Even the Hail Mary touchdown couldn’t really be called a break since wide receiver Alvin Harper was -- in Gibbs’s sardonic word -- “uncontested” on what proved to be an easy catch. “Looked like he was the only guy who jumped for the ball,” said Gibbs. Curious but true.

When the Redskins got a break, they couldn’t capitalize. “We hadn’t studied much film of {Steve} Beuerlein,” said defensive tackle Eric Williams of the quarterback who was almost as effective as Aikman.

”As soon as Beuerlein came in, I was worried,” said ex-Raider Matt Millen. “I tried to tell the guys how good he was. The Raiders made a mistake letting him go. He’s smart, tough, confident and has a good arm.”

If a dream has to end, you’d at least like to wake up to a beautiful sunrise. You don’t want to rub the sleep out of your eyes and discover it snowed two feet during the night.

Unfortunately, the 11-1 Redskins have some shoveling to do. At kickoff time, the Redskins had outscored the league 361-139, while the Cowboys had been outscored and outgained by 11 opponents who had a combined losing record. No wonder Washington was a two-touchdown favorite. Now, Gibbs’s protestations that the sky is always falling and that defeat is constantly imminent don’t sound so much like paranoia.

Just as 41-14 victories give every player an aura of glamour, so do losses highlight flaws. Earnest Byner, whose knee was sprained two weeks ago, doesn’t have his crazy legs back (22 yards in eight carries); rookie Ricky Ervins had to be summoned to provide what spark the running game showed. Had Ervins arrived sooner, would the first 2 1/2 quarters have been such a washout? And is Byner being too tough and unselfish for the team’s good?

All season, the Redskins defense’s first predicate has been Darrell Green’s ability -- perhaps unique in the modern NFL -- to cover the opponent’s best receiver man-to-man and hold his own. As Irvin said, “Darrell Green is the best cornerback in the league.”

That’s easy for Irvin to say. He caught nine passes for 130 yards and ate Green alive. The bigger the situation, the more Dallas went to Irvin; Green never won a crucial play. Was a minor leg injury from the Pittsburgh game still nagging Green? He was too classy to say.

”I’ve been concerned all year about people throwing high to tall receivers,” said Green, who’s half-a-foot shorter than Irvin. “This was his day today. There will be other days. . . . I don’t think the Redskins are going to cut me. Maybe not even next year.”

At the moment, the book on the Redskins is written in stone -- although few teams are capable of executing it. Play soft zone defense, depending on your defensive line for pressure, with a few all-out blitzes thrown in for spice. “They played a cat-and-mouse game with us,” said Rypien. “Like the Giants.” And the Giants’ defense has consistently annoyed the Redskins more than anybody.

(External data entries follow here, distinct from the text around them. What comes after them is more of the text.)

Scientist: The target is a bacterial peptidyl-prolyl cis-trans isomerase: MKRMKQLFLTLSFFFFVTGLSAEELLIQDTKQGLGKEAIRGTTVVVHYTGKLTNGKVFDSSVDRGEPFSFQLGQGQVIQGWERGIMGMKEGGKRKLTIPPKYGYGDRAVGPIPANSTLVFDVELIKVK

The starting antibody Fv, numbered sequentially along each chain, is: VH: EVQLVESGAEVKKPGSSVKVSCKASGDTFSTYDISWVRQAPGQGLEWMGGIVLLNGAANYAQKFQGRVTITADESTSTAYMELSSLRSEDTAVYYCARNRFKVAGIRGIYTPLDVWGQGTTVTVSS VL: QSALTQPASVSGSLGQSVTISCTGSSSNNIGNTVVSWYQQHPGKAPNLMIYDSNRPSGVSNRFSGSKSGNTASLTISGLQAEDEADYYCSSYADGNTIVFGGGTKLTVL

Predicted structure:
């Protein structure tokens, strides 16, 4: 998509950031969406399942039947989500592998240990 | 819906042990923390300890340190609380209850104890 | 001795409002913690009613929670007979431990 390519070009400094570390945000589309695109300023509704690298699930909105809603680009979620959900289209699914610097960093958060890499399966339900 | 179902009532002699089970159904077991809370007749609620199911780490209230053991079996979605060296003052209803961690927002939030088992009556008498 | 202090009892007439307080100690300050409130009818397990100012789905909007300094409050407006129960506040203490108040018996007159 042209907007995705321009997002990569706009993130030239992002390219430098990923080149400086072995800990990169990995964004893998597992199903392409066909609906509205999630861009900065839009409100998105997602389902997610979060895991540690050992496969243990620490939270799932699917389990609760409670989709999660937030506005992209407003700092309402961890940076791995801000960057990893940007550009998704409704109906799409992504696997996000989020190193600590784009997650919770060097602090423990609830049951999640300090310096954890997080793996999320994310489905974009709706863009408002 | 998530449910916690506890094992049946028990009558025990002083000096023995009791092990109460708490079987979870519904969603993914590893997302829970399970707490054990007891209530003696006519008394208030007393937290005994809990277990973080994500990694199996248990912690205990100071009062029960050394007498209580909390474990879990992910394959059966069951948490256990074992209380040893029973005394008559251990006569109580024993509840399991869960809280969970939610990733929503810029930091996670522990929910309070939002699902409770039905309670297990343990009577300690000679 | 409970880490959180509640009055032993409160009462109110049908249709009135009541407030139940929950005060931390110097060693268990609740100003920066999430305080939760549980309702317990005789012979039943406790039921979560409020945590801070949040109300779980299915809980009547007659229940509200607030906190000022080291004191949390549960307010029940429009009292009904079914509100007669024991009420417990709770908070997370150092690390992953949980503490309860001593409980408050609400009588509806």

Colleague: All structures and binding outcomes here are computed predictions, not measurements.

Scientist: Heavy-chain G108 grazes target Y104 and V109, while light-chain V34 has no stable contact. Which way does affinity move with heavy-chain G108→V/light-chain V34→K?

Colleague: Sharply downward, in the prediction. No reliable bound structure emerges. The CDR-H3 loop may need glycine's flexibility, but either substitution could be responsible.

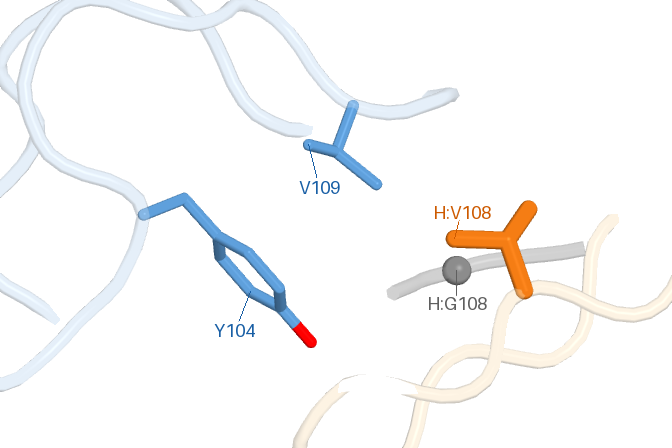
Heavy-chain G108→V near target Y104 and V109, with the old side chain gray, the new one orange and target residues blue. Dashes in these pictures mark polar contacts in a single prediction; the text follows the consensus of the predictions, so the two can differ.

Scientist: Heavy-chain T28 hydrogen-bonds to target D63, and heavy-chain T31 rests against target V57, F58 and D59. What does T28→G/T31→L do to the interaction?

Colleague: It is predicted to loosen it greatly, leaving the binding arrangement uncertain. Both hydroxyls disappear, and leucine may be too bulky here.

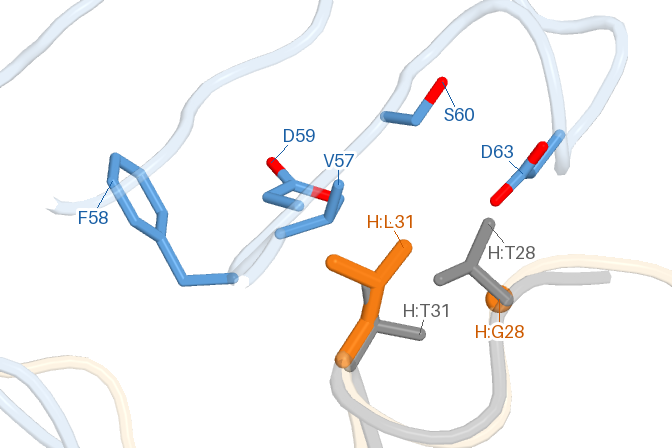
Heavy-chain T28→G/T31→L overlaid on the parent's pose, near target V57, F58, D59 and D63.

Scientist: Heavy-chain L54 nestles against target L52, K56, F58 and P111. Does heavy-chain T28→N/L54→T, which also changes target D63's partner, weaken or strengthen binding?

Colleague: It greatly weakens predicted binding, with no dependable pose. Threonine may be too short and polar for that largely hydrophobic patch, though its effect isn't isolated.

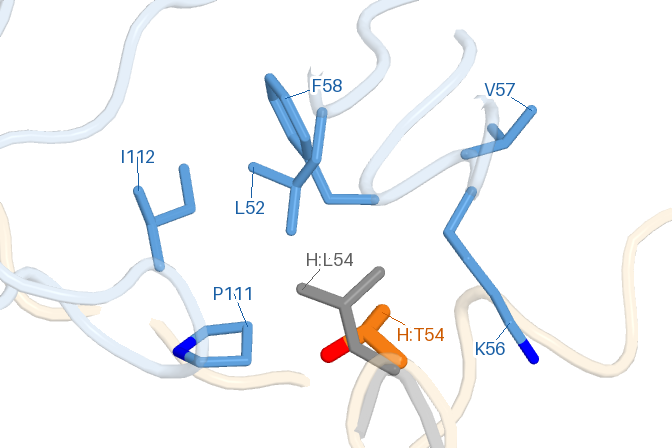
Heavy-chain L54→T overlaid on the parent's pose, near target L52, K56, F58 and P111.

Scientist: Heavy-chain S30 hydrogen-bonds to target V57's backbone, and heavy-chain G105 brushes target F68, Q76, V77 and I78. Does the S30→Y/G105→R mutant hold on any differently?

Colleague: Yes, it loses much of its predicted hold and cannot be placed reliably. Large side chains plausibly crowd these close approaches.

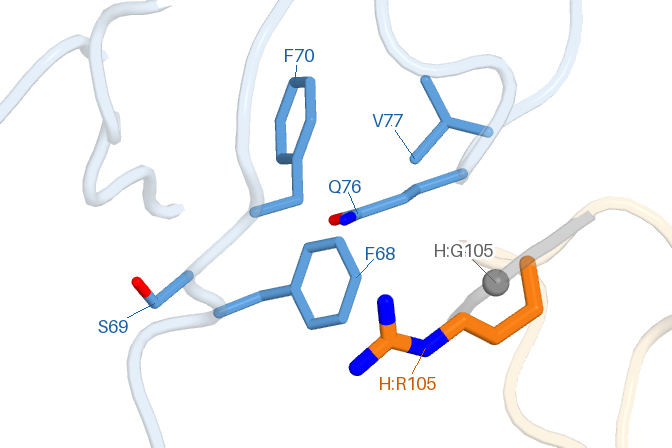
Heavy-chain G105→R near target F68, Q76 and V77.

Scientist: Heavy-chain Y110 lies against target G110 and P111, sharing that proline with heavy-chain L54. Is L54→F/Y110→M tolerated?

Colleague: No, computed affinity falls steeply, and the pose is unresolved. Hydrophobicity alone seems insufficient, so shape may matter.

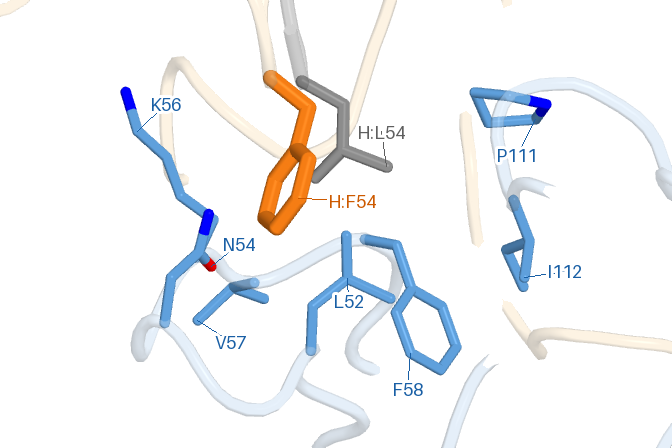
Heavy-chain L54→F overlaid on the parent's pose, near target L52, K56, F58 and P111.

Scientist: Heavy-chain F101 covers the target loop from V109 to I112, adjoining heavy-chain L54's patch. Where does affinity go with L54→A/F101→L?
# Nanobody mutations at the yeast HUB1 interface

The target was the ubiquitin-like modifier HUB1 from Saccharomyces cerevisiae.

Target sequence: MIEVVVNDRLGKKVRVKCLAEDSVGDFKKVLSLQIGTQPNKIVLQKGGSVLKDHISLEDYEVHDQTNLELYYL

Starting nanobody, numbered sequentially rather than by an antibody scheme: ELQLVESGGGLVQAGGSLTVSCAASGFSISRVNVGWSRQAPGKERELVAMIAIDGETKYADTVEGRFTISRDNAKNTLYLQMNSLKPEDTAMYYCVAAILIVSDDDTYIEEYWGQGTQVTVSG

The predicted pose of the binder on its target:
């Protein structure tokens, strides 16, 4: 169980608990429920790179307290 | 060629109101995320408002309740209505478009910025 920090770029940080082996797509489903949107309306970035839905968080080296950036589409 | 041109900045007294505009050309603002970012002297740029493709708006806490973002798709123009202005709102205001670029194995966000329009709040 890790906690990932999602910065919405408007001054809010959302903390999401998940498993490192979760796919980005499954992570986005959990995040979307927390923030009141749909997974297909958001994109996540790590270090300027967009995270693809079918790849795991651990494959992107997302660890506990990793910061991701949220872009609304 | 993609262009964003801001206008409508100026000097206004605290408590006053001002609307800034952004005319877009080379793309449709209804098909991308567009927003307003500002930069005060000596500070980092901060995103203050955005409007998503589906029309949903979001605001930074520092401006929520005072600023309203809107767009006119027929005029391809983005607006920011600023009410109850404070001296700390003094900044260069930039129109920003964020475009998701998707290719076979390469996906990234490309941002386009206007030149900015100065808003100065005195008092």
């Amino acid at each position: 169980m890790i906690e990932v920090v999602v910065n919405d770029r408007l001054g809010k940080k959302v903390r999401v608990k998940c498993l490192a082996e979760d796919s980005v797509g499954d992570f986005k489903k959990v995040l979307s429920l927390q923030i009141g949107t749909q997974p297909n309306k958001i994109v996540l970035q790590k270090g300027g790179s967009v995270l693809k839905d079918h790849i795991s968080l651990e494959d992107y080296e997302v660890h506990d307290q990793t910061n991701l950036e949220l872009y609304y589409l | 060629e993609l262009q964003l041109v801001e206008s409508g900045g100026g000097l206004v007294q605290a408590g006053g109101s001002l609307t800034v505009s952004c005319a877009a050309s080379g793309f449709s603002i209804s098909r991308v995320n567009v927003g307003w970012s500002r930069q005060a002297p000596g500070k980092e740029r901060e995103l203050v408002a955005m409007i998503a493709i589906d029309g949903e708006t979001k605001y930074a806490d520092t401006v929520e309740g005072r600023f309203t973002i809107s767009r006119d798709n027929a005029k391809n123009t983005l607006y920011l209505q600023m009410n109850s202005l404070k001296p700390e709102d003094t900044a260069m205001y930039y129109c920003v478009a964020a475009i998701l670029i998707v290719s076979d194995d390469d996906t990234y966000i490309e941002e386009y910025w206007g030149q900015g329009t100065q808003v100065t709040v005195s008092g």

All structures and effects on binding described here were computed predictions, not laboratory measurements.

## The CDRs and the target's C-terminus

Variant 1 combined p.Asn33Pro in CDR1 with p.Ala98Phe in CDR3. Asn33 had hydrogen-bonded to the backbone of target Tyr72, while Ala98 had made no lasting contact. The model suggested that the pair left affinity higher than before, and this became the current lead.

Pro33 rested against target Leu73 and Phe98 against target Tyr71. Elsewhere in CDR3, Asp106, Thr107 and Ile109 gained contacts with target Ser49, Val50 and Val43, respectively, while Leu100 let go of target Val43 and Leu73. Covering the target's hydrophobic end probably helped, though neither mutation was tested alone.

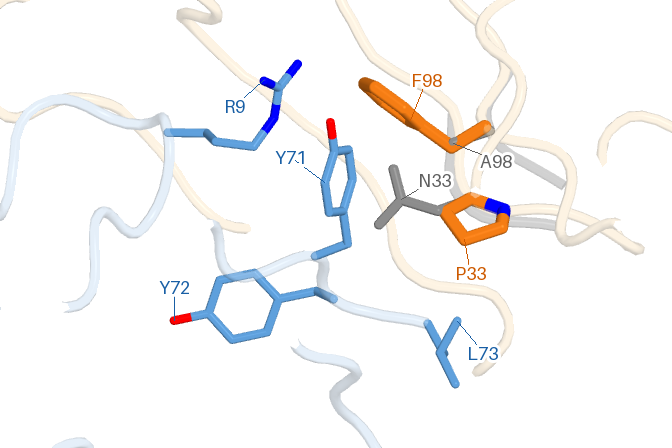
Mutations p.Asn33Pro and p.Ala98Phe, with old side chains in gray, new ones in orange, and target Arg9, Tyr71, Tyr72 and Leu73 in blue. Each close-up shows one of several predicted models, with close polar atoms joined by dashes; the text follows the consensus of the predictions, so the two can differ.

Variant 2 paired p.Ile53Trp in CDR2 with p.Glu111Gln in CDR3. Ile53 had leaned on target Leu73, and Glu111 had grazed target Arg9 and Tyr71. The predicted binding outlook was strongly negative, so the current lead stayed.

Great running backs who can bounce plays to the outside, such as Emmitt Smith, bother the Redskins. (But how many backs are there like that in the Redskins future -- except perhaps the Bills’ Thurman Thomas in January?)

The Redskins and their fans have had a magical, lucky, gifted ride for 2 1/2 months. But now everybody better buckle their chin straps in a league where almost anybody, even the Patriots, can beat almost anybody (ask the Bills). To get the home-field advantage in the playoffs, the Redskins will have a battle. An injury has forced the Giants to move Phil Simms (who always gives the Redskins trouble) to quarterback for Jeff Hostetler. The Eagles’ Jim McMahon is in a groove.

”There’s no sense of relief in this. There’s a sense we got beat. We were outplayed and outcoached,” said Gibbs. “I’m upset that we lost. Now we have to try to learn from it. . . . I expect I’ll be mad after I look at the films. And I’ll have to get after the people who need it.

”There’s a feeling in here {over losing} that we don’t like. . . . I hope we’ll bounce back and come out roaring.”

For the Redskins, that would be wise advice. As for Redskins fans, the lights on the wobbling bandwagon should not be extinguished, or even dimmed. And it’s fine to make those room reservations for Minneapolis in January.

As for the round-trip air fares, just make sure they’re refundable.